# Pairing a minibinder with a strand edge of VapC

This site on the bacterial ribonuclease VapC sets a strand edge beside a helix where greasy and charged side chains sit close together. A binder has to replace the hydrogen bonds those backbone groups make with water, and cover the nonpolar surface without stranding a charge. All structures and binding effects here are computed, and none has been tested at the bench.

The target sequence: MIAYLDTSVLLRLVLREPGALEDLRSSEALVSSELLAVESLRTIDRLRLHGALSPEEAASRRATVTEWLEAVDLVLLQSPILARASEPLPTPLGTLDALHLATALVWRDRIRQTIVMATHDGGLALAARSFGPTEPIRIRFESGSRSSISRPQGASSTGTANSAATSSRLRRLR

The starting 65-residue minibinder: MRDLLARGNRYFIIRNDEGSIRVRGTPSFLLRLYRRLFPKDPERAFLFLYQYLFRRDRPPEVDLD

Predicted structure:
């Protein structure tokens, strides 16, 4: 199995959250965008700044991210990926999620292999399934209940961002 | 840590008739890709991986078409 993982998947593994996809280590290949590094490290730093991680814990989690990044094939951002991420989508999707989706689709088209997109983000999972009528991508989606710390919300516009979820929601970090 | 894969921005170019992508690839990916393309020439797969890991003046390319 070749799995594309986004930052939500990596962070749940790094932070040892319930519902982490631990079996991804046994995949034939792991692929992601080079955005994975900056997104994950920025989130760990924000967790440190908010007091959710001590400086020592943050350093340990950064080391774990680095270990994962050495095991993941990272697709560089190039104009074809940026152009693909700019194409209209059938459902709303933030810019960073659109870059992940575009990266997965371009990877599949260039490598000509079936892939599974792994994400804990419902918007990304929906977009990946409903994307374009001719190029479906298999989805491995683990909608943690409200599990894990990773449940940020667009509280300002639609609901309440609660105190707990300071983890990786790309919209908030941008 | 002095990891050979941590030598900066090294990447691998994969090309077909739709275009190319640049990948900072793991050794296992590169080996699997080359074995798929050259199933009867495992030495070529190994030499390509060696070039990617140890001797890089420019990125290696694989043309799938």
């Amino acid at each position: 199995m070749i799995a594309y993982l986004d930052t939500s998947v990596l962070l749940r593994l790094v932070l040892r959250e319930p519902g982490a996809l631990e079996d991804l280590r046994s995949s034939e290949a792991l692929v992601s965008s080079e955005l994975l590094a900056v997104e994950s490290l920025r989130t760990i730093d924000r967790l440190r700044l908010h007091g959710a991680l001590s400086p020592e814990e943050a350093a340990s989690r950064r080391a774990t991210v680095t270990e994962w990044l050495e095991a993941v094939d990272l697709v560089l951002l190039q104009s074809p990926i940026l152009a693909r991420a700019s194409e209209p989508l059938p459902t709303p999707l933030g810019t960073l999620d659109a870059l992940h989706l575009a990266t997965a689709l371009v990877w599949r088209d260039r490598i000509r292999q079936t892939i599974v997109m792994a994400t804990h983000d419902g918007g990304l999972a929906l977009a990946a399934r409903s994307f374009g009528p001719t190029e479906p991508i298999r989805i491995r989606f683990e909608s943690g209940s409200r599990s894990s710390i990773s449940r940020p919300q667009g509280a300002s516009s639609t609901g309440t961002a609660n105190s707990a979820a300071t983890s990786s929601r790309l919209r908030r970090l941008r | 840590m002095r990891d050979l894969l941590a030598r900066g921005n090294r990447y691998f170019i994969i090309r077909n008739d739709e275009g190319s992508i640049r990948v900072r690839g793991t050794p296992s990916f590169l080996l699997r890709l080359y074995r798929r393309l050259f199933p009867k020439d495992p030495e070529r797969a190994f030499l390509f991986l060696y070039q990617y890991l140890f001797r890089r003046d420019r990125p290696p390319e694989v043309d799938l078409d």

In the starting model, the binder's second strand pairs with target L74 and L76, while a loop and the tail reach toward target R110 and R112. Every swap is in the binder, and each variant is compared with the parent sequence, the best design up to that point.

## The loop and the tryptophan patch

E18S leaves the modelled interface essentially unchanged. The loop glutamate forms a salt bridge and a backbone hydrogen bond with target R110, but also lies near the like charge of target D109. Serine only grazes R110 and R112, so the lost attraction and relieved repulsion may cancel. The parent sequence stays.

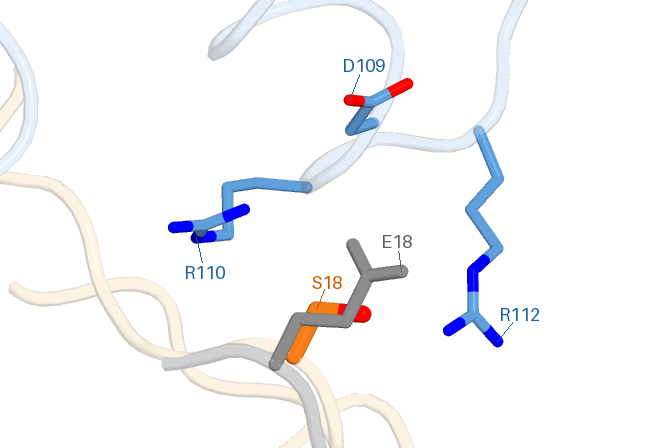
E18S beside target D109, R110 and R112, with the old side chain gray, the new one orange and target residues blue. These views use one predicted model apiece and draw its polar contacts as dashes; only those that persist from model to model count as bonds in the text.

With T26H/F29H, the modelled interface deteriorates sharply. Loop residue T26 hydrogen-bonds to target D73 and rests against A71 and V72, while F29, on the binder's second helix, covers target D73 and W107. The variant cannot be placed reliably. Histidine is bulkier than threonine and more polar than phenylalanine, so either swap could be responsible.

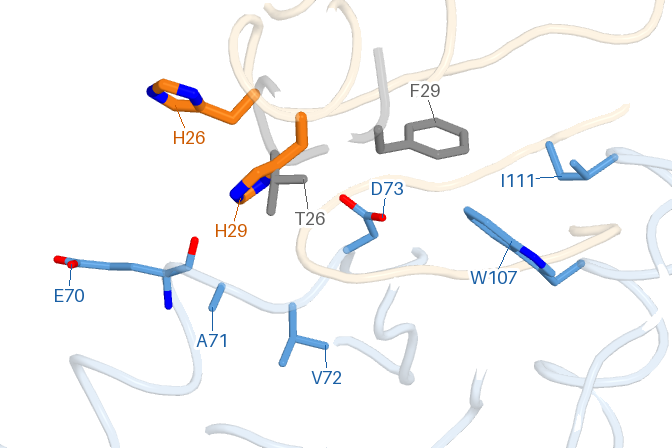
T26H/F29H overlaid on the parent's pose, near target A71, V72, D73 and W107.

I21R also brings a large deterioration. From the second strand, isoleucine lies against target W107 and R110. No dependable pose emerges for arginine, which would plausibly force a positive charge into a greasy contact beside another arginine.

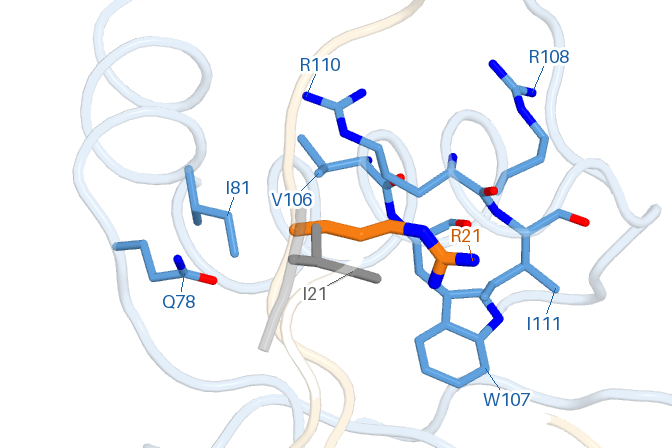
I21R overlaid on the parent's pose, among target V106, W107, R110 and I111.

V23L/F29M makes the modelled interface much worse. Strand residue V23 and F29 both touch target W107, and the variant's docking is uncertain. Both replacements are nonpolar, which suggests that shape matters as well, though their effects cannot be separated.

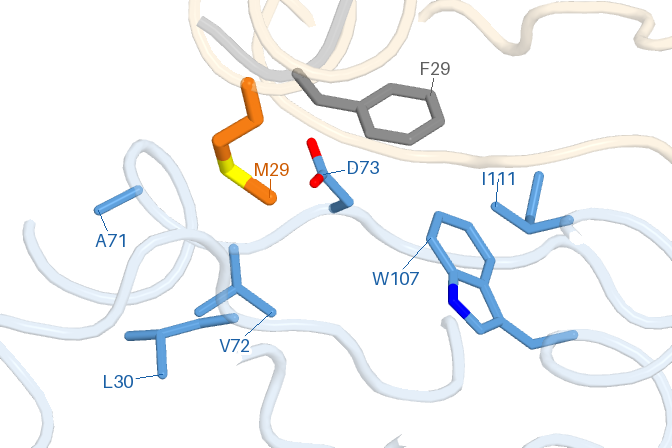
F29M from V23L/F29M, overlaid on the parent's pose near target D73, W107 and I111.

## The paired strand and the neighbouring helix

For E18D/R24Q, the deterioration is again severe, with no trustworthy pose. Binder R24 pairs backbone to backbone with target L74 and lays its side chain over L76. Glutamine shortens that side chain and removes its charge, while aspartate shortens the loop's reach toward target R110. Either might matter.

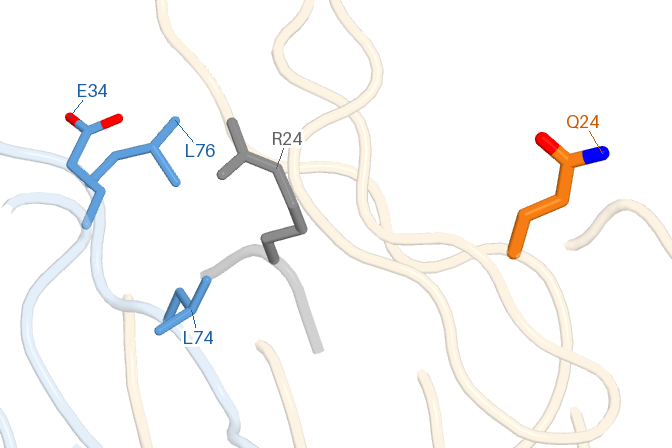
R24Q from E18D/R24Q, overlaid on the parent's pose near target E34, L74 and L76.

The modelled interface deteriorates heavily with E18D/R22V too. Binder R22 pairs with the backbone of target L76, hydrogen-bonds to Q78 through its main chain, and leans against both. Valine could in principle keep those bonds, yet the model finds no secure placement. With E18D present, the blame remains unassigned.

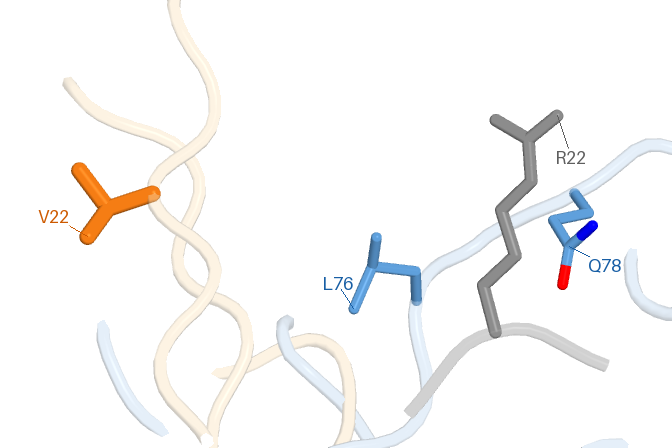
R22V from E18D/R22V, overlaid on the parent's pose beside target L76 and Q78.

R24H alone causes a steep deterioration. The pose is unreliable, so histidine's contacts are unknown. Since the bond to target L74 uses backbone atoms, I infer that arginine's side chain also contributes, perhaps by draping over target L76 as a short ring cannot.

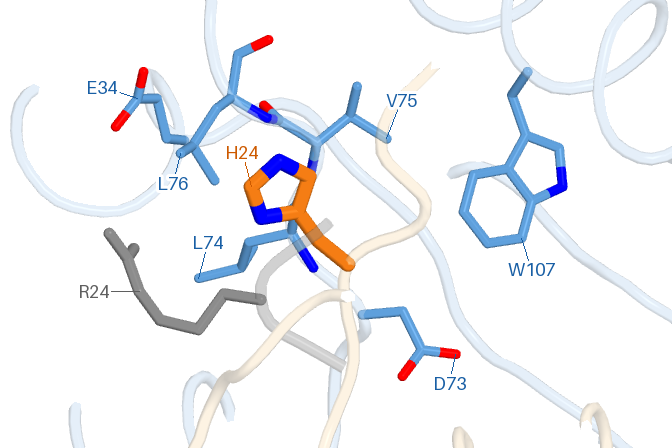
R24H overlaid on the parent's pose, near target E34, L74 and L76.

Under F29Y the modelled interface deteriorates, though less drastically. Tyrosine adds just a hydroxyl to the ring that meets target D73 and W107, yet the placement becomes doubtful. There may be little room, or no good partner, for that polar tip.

**********

> **Work item**: Only these are to be transcribed: the line with "R24H overlaid on" and every line after it through the last line of the entries, each exactly.

> **Response**:
R24H overlaid on the parent's pose, near target E34, L74 and L76.

Under F29Y the modelled interface deteriorates, though less drastically. Tyrosine adds just a hydroxyl to the ring that meets target D73 and W107, yet the placement becomes doubtful. There may be little room, or no good partner, for that polar tip.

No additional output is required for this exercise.